34 Gummow J, after referring to the reasoning in Wardley Australia Limited v Western Australia [1992] HCA 55; (1992) 175 CLR 514 as to whether the common sense concept of causation discussed in March v Stramare [1991] HCA 12; (1991) 171 CLR 506 is taken up by s 82 of the Trade Practices Act, stated at [109]:
- “The “common sense” answer to the question of causation which arises under a provision such as s 82 cannot be given, as Lord Hoffman recently has stated, “without knowing the purpose and scope of the rule” enacted by s 82.” (citation omitted)

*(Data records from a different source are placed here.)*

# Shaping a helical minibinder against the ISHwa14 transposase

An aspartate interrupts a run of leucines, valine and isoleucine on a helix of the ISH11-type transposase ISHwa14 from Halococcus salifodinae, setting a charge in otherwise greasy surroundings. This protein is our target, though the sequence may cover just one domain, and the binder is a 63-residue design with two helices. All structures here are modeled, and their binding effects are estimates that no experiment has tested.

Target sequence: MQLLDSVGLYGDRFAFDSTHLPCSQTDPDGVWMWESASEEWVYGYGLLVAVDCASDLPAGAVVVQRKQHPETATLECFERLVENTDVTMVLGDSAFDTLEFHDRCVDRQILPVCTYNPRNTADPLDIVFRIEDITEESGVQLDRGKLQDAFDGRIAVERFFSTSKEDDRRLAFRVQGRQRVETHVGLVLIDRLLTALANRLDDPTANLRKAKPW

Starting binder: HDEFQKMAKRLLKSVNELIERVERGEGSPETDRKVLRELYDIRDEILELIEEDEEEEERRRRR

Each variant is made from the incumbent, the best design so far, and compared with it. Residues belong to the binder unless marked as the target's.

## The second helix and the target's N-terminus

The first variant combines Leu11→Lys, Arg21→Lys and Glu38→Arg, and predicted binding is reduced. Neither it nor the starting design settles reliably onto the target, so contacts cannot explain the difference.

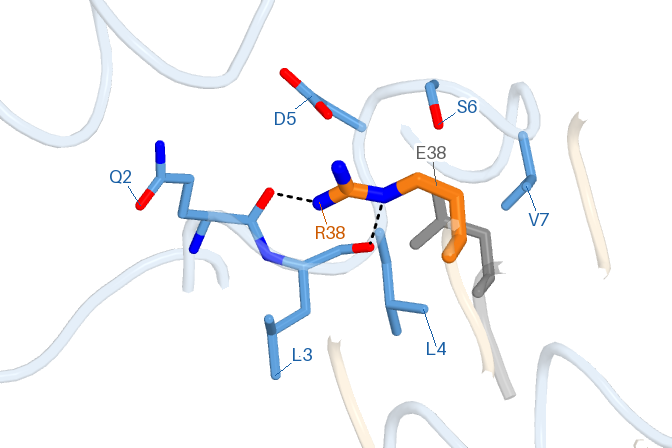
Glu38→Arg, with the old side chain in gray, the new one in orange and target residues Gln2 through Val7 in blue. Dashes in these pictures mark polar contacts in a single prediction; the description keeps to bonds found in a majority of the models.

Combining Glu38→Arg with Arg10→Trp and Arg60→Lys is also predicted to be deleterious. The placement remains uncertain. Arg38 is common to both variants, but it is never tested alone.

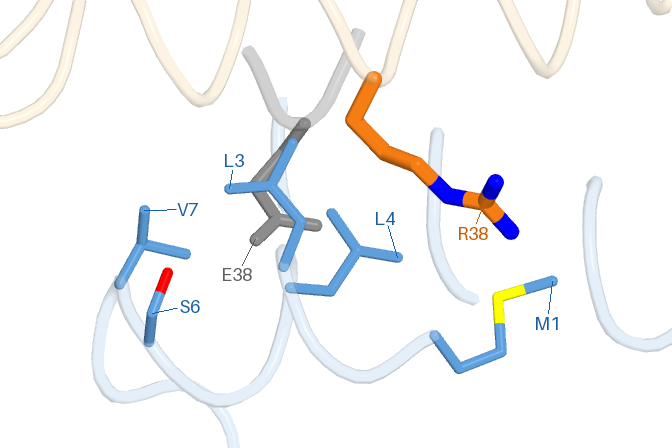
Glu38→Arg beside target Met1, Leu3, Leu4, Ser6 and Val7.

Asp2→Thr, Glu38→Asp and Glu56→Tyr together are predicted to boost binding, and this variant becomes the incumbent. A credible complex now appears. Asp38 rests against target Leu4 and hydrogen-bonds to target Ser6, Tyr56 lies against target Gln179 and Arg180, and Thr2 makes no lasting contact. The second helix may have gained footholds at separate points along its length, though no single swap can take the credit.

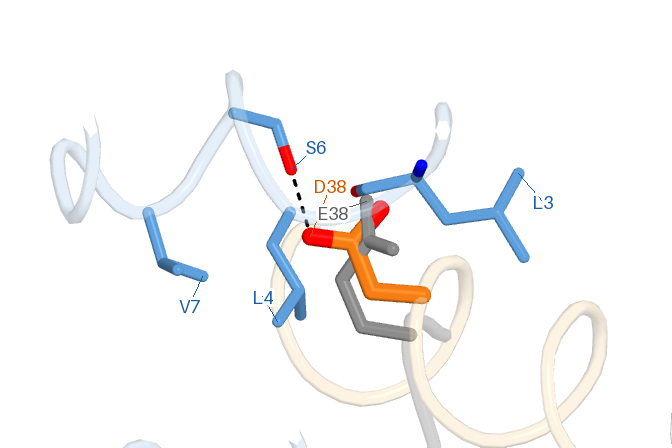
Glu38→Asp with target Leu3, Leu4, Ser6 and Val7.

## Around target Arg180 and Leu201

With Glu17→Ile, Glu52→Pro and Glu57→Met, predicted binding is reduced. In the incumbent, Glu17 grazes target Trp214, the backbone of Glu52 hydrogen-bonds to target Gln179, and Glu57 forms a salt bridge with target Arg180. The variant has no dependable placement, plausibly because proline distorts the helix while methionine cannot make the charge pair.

35 The proposition that the question of causation in the context of a statutory regime is to be determined by reference to the subject, scope and purpose of the statute was reinforced in Allianz Australia Insurance Ltd v GSF Australia Pty Ltd [2005] HCA 26; (2005) 221 CLR 568 at [54] per McHugh J (where his Honour cited the same remarks of Lord Hoffman quoted by Gummow J in Marks); see also [99] per Gummow, Hayne and Heydon JJ; and see Travel Compensation Fund v Tambree [2005] HCA 69; (2005) 224 CLR 627 at [30] per Gleeson CJ; at [45] per Gummow and Hayne JJ.

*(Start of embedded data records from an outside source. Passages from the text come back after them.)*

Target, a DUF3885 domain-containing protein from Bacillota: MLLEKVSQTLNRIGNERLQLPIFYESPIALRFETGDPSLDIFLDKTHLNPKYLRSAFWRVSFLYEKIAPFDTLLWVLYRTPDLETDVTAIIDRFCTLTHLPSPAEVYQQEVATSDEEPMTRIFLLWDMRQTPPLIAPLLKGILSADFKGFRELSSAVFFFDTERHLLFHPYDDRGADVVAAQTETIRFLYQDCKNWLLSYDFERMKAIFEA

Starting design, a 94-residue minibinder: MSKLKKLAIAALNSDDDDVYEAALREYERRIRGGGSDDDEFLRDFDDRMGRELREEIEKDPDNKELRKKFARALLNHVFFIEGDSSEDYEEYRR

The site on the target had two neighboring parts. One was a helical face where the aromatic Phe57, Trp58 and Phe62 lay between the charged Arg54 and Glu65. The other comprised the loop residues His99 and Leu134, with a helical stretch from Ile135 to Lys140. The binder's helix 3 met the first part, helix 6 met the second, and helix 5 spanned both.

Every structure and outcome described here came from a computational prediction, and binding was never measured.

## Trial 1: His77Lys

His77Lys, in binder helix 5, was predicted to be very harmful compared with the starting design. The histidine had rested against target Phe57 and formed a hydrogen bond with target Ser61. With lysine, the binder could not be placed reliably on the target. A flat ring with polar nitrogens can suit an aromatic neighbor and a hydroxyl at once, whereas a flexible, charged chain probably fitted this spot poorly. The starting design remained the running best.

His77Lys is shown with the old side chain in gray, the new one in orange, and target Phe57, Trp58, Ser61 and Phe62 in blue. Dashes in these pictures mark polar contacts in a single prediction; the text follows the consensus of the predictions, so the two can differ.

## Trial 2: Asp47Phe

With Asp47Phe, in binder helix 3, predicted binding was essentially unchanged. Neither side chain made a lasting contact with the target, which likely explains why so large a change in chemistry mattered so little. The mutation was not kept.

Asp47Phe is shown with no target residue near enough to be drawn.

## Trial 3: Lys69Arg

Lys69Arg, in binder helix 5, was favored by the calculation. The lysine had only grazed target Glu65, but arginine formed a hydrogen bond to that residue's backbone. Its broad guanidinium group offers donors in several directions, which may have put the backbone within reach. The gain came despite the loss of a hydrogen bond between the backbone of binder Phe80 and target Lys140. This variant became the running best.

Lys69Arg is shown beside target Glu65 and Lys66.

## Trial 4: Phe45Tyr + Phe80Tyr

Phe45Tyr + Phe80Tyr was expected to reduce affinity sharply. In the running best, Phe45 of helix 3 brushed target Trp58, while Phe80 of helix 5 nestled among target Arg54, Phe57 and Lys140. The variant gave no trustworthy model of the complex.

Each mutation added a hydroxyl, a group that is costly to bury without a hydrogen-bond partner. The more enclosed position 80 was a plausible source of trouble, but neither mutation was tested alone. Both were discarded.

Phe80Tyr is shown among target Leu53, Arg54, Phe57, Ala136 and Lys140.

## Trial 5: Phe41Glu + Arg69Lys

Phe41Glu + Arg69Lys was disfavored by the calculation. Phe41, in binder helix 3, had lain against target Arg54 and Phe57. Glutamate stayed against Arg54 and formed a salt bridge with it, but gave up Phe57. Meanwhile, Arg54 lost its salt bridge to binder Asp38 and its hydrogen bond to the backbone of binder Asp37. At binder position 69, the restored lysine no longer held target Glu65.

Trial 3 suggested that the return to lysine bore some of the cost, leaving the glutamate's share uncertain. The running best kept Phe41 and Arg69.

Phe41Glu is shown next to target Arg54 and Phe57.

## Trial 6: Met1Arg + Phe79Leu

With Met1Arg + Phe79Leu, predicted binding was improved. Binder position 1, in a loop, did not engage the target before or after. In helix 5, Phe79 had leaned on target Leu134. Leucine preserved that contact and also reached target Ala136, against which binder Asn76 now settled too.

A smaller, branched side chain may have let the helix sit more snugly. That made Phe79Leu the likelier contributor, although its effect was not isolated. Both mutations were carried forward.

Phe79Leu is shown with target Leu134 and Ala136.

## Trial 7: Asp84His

36 The objects set out in s 1 of the ASIC Act do not explicitly refer to consumer protection, notwithstanding the fact that that is plainly one of the objects of the Act. The provisions of subdivision D of Part 2 of the Act are calculated to protect consumers of financial services such as Mr Hoey from the very kind of conduct engaged in by Mr Truong. It seems to me to be perfectly in accordance with the purpose and scope of the statutory regime created by the Act that a person in the position of Mr Hoey should be compensated for the liability he now has to Permanent as a result of the payment to Mr Ly which would not have been made if Mr Truong had not engaged in conduct in contravention of the Act. I am satisfied that there is a sufficient causal link between Mr Ly’s diversion of part of the funds advanced by Permanent against the security of Mr Hoey’s property and the conduct of Mr Truong.

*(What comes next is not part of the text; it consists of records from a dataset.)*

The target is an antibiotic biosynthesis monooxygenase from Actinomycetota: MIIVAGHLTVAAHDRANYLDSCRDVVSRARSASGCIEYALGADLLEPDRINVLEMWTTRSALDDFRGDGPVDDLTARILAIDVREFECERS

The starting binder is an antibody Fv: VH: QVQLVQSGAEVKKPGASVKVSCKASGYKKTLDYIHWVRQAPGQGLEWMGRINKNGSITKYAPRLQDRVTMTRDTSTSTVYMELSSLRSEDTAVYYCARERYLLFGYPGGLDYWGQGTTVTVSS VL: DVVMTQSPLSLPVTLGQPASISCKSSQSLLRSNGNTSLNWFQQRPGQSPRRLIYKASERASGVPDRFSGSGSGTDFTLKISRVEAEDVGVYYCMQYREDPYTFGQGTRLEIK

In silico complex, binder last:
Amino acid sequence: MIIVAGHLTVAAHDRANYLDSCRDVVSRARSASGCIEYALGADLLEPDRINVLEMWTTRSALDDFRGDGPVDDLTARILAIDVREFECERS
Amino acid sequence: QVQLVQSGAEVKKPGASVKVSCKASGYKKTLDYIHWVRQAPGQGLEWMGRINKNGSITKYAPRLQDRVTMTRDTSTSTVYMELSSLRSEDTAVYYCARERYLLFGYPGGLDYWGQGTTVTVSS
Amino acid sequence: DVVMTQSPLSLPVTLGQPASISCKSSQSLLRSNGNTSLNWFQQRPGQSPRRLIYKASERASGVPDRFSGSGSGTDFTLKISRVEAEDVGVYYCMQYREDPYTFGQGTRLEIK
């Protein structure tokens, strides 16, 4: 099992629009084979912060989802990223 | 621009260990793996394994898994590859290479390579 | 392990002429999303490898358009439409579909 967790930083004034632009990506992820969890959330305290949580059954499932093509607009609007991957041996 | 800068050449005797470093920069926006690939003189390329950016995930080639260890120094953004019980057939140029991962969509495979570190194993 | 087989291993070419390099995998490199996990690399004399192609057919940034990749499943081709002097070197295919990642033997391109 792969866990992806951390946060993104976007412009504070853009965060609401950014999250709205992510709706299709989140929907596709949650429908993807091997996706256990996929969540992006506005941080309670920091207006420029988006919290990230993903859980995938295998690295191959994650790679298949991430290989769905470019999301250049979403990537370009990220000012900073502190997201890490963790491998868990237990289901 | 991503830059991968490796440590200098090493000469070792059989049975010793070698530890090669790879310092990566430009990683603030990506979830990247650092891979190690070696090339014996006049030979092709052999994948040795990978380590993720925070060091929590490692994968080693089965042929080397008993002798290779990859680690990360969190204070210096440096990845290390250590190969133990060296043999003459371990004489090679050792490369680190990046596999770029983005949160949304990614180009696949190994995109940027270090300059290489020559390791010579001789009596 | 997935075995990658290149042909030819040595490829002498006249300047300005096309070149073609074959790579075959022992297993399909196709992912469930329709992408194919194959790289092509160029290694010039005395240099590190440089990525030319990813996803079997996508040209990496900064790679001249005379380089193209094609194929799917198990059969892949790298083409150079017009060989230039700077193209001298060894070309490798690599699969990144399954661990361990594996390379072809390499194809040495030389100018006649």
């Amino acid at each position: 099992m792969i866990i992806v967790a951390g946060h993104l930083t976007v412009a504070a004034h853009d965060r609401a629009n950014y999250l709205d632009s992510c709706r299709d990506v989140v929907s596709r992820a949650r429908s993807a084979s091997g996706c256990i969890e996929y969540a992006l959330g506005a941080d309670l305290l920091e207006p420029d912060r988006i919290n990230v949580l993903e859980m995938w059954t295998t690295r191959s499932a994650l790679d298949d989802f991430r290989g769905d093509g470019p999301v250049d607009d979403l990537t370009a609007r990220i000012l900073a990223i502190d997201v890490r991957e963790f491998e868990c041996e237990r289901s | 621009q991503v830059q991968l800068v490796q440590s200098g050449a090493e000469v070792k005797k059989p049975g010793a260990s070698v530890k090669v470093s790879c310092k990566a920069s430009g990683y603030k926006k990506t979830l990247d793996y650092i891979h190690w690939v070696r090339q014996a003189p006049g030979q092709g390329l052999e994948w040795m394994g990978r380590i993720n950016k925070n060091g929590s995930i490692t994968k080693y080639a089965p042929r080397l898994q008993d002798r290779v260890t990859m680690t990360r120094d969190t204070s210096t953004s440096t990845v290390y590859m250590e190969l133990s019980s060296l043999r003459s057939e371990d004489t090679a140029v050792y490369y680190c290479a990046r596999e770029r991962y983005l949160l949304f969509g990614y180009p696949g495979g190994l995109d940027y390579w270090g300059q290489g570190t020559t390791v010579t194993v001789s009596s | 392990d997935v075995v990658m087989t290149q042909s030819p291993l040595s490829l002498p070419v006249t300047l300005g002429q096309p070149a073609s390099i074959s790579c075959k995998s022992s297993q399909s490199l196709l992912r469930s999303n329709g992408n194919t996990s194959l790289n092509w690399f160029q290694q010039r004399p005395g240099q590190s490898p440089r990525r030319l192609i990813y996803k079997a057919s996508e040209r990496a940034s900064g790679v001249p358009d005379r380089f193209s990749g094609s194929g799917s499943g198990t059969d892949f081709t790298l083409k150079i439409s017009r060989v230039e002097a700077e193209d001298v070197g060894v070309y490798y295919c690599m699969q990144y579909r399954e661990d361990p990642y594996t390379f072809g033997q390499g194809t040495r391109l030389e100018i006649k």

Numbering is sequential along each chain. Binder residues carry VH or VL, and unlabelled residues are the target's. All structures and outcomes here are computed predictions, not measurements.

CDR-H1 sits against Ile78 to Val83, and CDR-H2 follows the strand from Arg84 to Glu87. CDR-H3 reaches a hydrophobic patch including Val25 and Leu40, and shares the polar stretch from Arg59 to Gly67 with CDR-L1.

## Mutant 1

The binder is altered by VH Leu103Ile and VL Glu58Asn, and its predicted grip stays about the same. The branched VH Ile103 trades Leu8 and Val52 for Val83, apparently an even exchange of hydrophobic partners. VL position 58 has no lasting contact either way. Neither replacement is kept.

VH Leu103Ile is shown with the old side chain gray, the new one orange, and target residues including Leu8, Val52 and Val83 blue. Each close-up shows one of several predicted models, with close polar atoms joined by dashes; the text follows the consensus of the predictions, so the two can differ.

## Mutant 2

37 The distribution of the funds advanced was set out in paragraph 2 of Permanent’s cross-claim against Mr Truong. In particular, it was asserted that the sum of $255,236.91 was paid by Permanent to Mr Ly. In response to that paragraph of the cross-claim, Mr Truong’s defence stated:
- “[Mr Truong] does not plead to paragraphs 1 to 2 of the second cross-claim as those paragraphs do not contain any allegations against him.”
38 In the absence of any denial of those allegations, they may be taken to be admitted by Mr Truong. I am satisfied that the amount of $255,236.91 was paid by Permanent to Mr Ly and was not received by Mr Hoey for his benefit. In my view, that sum represents loss suffered by Mr Hoey by conduct of Mr Truong in contravention of subdivision D of Part 2 of the ASIC Act.
39 Accordingly, the orders I propose are:
(1) Verdict for the cross-claimant on the first cross-claim, Peter Hoey, and judgment in the sum of $255,236.91.
(3) Leave to the cross-claimant on the second cross-claim to enter judgment after sale of the land comprised in certificate of title folio identifier 1/772906 at Erskineville, such judgment to be calculated in accordance with paragraph 28 of these reasons.(2) Verdict for the cross-claimant on the second cross-claim, Permanent Custodians Limited.